Included in this Current Report on Form 8-K are (i) the audited abbreviated financial statements of the Acquired Assets as of and for the years ended December 31, 2022 and 2021 and (ii) the unaudited interim abbreviated financial statements of the Acquired Assets as of and for the six months ended June 30, 2023 and 2022. The foregoing are furnished as Exhibits 99.1 and 99.2, respectively.
The Company is also furnishing the unaudited pro forma condensed combined financial information and explanatory notes as of June 30, 2023, and for the six months ended June 30, 2023, and 2022, and for the year ended December 31, 2022, which give effect to the acquisition of the Acquired Assets and the anticipated financing in respect thereof, as more fully set forth in such pro forma financial information. The unaudited pro forma condensed combined financial information, and the notes related thereto, are furnished as Exhibit 99.3.

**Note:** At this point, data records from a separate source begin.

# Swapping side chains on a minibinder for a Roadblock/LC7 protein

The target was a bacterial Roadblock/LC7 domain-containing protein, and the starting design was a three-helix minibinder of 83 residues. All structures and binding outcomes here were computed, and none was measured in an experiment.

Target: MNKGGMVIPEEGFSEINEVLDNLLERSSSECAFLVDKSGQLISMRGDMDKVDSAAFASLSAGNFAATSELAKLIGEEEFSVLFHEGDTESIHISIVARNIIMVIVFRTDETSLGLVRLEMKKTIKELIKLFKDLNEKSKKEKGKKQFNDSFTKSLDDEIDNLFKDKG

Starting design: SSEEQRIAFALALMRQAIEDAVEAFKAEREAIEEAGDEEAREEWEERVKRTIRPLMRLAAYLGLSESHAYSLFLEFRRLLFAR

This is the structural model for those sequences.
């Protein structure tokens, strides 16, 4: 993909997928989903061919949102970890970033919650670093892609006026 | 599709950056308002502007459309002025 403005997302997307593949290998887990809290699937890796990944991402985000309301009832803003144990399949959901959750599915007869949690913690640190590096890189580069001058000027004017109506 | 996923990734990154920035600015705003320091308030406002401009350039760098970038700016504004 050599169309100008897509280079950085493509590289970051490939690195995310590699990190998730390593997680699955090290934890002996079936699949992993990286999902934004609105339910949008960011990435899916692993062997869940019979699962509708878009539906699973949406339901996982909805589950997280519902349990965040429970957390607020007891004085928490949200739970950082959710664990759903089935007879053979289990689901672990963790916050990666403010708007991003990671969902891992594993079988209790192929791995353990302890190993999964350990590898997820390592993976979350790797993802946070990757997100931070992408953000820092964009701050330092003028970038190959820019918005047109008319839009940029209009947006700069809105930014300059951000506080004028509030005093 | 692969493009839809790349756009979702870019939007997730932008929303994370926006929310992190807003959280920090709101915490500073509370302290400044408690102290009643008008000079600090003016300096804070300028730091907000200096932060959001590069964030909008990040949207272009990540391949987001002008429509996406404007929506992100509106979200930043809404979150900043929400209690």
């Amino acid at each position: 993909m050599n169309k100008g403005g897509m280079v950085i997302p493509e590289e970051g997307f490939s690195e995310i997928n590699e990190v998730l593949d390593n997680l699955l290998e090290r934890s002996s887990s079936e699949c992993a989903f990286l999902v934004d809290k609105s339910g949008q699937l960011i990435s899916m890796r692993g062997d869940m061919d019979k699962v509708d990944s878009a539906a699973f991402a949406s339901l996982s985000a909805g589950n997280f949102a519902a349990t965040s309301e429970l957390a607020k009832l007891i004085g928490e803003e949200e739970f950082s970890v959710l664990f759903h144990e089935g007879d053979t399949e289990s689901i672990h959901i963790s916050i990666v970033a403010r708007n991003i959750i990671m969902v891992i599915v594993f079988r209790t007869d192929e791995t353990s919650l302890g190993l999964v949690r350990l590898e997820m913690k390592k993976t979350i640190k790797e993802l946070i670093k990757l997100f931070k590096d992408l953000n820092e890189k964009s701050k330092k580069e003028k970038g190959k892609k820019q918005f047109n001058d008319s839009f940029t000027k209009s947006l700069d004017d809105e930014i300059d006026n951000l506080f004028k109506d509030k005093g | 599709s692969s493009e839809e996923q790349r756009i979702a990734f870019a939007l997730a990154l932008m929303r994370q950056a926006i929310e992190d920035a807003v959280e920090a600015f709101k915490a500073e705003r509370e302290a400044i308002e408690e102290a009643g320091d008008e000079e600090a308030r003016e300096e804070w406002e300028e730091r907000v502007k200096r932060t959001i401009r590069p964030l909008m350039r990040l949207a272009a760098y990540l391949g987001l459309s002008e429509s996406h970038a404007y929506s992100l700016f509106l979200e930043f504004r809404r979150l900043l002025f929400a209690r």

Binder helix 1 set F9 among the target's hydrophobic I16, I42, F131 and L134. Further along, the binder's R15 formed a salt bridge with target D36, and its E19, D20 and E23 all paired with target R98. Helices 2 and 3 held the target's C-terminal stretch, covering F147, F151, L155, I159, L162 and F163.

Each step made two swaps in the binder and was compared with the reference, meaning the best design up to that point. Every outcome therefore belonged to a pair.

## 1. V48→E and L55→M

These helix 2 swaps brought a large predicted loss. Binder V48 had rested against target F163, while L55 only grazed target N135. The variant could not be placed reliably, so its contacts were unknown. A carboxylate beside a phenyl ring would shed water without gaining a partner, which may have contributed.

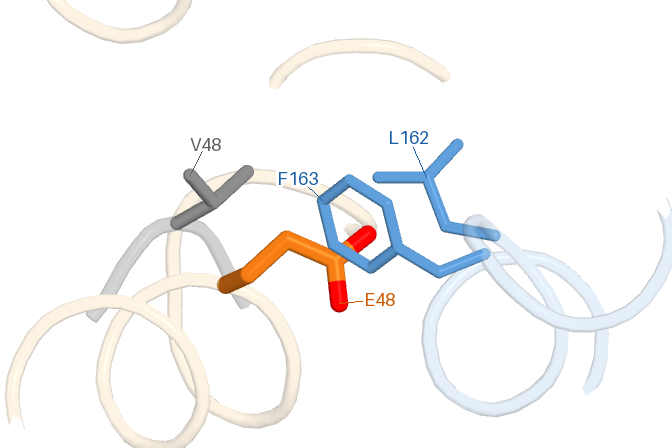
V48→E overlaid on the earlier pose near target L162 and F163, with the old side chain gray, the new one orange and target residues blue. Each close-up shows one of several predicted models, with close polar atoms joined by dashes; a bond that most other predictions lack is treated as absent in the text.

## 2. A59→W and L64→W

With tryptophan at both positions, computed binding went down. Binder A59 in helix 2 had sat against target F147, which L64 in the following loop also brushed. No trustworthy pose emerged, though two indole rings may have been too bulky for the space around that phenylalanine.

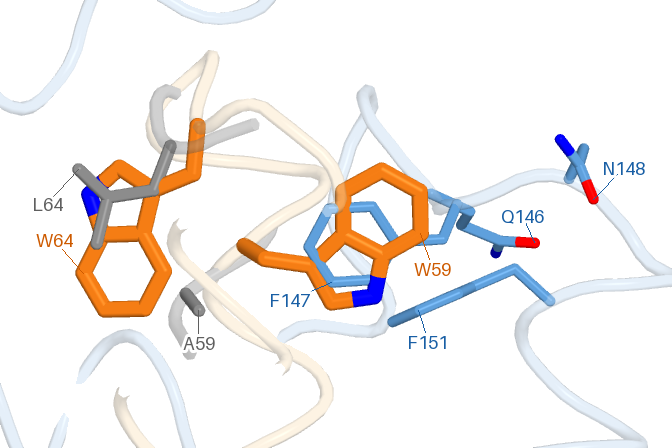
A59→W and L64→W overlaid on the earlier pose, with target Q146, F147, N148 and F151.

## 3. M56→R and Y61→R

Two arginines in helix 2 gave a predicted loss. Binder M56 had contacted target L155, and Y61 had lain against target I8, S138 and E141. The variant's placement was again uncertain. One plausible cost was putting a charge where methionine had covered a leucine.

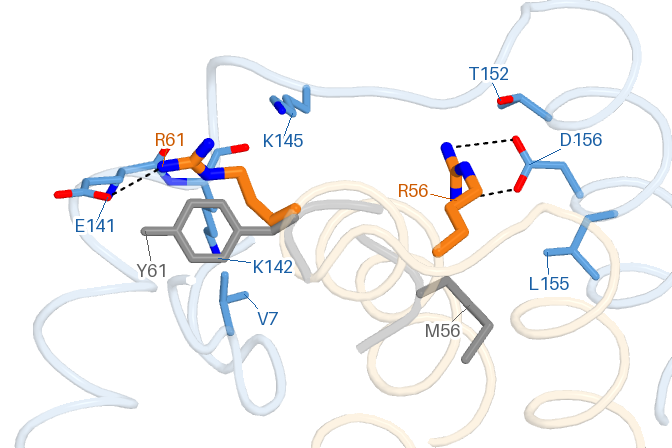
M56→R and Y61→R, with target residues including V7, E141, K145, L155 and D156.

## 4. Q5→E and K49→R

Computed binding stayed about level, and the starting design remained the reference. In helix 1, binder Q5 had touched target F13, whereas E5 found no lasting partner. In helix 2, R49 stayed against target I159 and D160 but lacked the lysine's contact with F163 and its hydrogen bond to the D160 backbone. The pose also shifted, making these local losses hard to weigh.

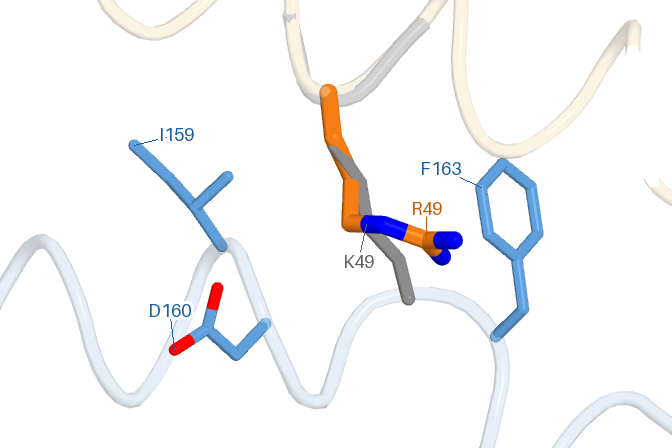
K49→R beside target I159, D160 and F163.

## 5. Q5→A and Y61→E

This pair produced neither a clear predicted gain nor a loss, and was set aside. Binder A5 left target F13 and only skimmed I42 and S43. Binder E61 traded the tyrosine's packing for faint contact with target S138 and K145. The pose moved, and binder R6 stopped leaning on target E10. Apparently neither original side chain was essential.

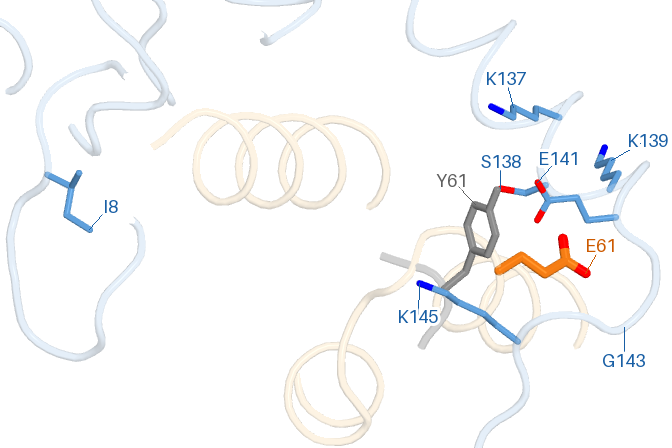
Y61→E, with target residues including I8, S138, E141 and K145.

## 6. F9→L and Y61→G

The information furnished under this Item 7.01, including Exhibits 99.1, 99.2 and 99.3, shall not be deemed “filed” for purposes of Section 18 of the Securities Exchange Act of 1934, as amended, or subject to the liabilities of that section or Sections 11 and 12(a)(2) of the Securities Act of 1933, as amended. The information in this Item 7.01, including Exhibits 99.1, 99.2 and 99.3, shall not be deemed incorporated by reference into any other filing with the U.S. Securities Exchange Commission made by the Company.
Item 9.01. | Financial Statements and Exhibits. |
Cautionary Statement Regarding Forward-Looking Statements
This Current Report on Form 8-K may contain forward-looking statements, which include statements related to the Acquisition including the timing and anticipated financing thereof, the entry into a transition agreement and the anticipated results thereof, and may generally be identified by the use of the words “anticipates,” “hopes,” “expects,” “intends,” “plans,” “should,” “could,” “would,” “will,” “may,” “believes,” “estimates,” “potential,” “target,” or “continue” and variations or similar expressions. These statements are based upon the current expectations and beliefs of management and are subject to certain risks and uncertainties that could cause actual results to differ materially from those described in the forward-looking statements. These risks and uncertainties include, but are not limited to, the risks and uncertainties discussed in Bausch + Lomb’s filings with the U.S. Securities and Exchange Commission and the Canadian Securities Administrators (including the Company’s Annual Report on Form 10-K for the year ended December 31, 2022 and its most recent quarterly filings), which factors are incorporated herein by reference.